Elon Musk's Tubular Vision

He wants to shoot intercity travelers through a tube

2 min read

Elon Musk's Tubular Vision

Yesterday afternoon, Elon Musk finally gave details of the Hyperloop, his much-anticipated proposal to shoot people-moving pods through a tube linking Los Angeles and San Francisco. He argues that the system would cost US $6 billion if the pods were just large enough to carry people, or $10 billion if they had to carry cars as well.

These are wish-numbers, of course, and no project ever built ended up costing as little as its designers had wished. But the real number to beat is $70 billion, the sum the State of California is preparing to spend on a high-speed rail system that would poke along at a quarter the Hyperloop's claimed speed (fast enough to make the Los Angeles-to-San Francisco trip in 30 minutes). In a live-blogged press conference Monday afternoon, Musk maintained that his system would be economical in terms of both energy and money and that it would beat air travel for distances of less than 1500 kilometers (900 miles).

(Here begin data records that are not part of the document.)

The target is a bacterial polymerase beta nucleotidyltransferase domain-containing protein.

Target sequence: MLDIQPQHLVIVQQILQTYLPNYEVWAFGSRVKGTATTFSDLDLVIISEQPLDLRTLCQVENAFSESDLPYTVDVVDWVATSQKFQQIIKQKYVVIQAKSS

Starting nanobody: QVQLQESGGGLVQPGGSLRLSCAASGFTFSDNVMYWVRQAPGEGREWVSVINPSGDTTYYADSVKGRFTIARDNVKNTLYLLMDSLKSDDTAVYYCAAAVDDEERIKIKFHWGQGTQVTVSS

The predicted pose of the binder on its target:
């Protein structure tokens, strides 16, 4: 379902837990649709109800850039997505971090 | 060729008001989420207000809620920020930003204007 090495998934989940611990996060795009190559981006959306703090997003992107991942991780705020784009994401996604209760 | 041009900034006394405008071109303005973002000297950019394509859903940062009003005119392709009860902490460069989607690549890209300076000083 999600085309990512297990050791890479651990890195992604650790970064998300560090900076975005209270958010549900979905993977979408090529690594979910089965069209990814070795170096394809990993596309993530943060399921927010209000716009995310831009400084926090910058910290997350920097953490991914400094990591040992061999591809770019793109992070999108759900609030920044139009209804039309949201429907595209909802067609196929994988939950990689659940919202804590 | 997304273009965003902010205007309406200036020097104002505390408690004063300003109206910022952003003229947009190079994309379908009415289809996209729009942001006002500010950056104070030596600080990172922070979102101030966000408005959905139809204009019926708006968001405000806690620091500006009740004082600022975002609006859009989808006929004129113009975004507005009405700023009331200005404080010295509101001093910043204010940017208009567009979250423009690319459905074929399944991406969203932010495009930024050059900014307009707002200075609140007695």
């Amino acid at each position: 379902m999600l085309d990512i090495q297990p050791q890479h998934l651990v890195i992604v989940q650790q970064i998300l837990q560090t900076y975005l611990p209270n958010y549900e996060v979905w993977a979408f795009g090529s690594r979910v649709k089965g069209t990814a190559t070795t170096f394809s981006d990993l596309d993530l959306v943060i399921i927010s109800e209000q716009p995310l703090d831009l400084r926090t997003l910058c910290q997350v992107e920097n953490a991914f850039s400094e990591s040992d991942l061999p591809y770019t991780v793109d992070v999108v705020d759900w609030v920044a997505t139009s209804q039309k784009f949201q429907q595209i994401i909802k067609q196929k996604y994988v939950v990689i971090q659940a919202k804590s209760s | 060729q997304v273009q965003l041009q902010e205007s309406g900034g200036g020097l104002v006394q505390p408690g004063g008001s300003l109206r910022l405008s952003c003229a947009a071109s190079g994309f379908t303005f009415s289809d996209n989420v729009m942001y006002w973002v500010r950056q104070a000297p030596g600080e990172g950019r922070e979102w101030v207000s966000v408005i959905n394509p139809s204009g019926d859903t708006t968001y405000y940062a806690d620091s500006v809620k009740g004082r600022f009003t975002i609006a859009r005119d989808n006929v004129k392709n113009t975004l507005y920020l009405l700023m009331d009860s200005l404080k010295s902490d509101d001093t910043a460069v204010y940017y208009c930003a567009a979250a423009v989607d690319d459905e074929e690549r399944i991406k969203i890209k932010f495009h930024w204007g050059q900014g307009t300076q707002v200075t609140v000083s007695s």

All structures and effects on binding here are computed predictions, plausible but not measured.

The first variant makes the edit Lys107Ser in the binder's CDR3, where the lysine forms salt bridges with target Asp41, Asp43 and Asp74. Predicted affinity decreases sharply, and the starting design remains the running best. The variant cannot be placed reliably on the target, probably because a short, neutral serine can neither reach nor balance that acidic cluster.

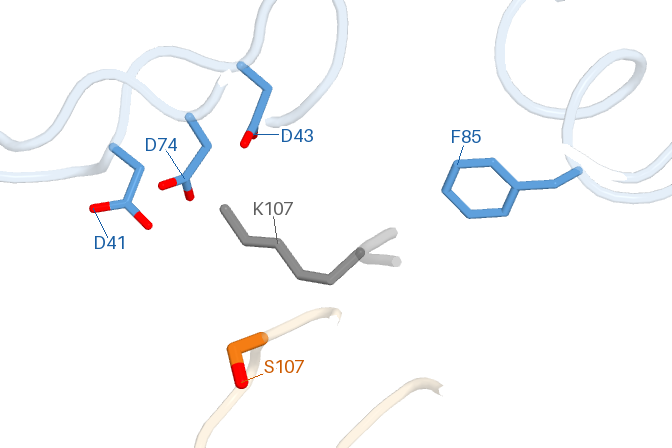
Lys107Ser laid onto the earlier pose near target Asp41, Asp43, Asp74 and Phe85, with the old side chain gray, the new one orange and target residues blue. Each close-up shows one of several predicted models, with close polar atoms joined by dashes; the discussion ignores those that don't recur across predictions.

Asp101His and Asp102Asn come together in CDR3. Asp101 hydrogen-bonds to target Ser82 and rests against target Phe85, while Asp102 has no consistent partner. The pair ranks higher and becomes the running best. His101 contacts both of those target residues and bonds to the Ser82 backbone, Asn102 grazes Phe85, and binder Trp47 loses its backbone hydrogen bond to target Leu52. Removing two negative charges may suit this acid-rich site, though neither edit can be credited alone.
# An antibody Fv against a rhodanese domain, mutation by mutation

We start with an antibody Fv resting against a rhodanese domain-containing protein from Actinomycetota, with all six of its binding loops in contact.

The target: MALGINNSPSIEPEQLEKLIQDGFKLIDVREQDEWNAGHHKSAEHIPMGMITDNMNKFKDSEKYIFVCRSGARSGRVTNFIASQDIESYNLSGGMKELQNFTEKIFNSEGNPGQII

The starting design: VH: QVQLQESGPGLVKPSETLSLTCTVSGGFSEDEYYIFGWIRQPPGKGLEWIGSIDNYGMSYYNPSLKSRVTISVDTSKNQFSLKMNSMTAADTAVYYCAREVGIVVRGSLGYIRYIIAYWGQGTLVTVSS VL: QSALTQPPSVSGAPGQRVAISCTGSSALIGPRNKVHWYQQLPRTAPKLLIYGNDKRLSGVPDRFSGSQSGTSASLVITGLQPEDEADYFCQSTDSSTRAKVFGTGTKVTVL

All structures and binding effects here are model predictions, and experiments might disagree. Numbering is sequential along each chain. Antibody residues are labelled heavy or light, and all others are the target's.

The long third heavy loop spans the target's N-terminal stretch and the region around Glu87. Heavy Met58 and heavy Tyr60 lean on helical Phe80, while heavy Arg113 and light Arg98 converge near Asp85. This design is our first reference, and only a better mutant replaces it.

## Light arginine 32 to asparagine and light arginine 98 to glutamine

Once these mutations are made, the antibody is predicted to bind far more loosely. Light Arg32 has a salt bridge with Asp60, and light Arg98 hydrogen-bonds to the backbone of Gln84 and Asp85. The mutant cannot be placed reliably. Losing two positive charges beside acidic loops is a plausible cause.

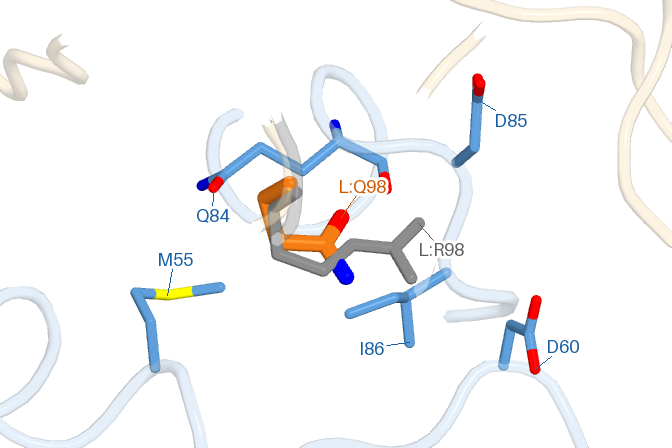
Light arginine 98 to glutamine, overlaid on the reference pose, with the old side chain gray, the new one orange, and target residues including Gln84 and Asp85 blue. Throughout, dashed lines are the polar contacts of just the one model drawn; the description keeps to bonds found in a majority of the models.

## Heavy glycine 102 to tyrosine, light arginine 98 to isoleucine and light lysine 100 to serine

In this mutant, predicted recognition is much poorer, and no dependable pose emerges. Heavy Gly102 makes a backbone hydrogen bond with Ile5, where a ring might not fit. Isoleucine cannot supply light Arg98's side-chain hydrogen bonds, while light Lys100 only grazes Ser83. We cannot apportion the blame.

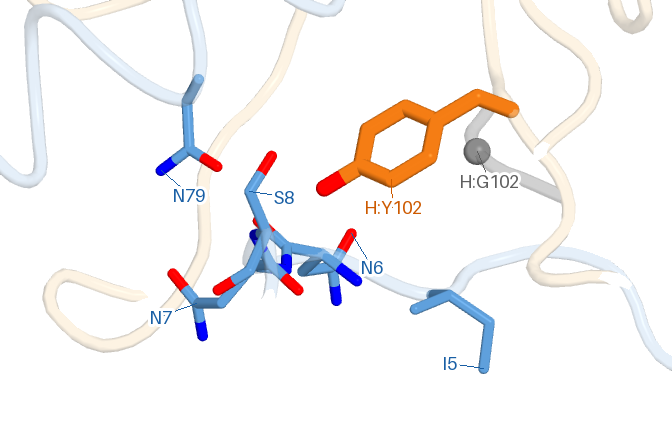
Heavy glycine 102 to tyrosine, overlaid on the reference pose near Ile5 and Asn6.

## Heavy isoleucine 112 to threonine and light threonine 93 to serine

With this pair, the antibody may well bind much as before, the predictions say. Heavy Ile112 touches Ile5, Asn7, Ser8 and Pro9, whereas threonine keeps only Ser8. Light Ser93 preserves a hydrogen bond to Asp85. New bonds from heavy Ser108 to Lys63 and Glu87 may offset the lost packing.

By saying that the Hyperloop would use only partially depressurized tubes, he ended speculation that it would achieve a complete vacuum to utterly eliminate air resistance. Such a design, which can attain an efficiency of acceleration now possible only in space craft, was worked out by the Rand Corp. back in the 1970s. As stated in an earlier IEEE Spectrum article, the Rand plan would get a traveler between any pair of major cities in the northern hemisphere within 90 minutes.

Musk said the Hyperloop would get its motive force from the alternating electromagnetic field of a linear electric motor. That's essentially the coil of a round motor that's been unwound and laid out on a strip; such a coil can recover energy from the car as it decelerates, allowing for a very efficient use of energy overall. To handle the to-and-fro traffic between the cities, Musk told Bloomberg Business Week, the system would have two tubes, one beside the other, like the twin barrels of a shotgun. To avoid land-use problems, the tubes would be elevated and would snake along an existing right-of-way: the I-5 freeway.

So, has Musk identified the next big thing in transportation, or is he just having a little fun with reporters starved for news in mid-August? One encouraging detail is the guy's declared willingness to bear some of the financial risk by creating a prototype for the Hyperloop. "I always invest my own money in companies I create," he said Monday. "I don't believe in the whole thing of just using other people's money."

However, he emphasized that his main priorities were still his two existing startups, Tesla Motors and SpaceX. "If it was my top priority, I could probably get it done  in 1 to 2 years," he said. "But it's going to be pretty far from my top priority."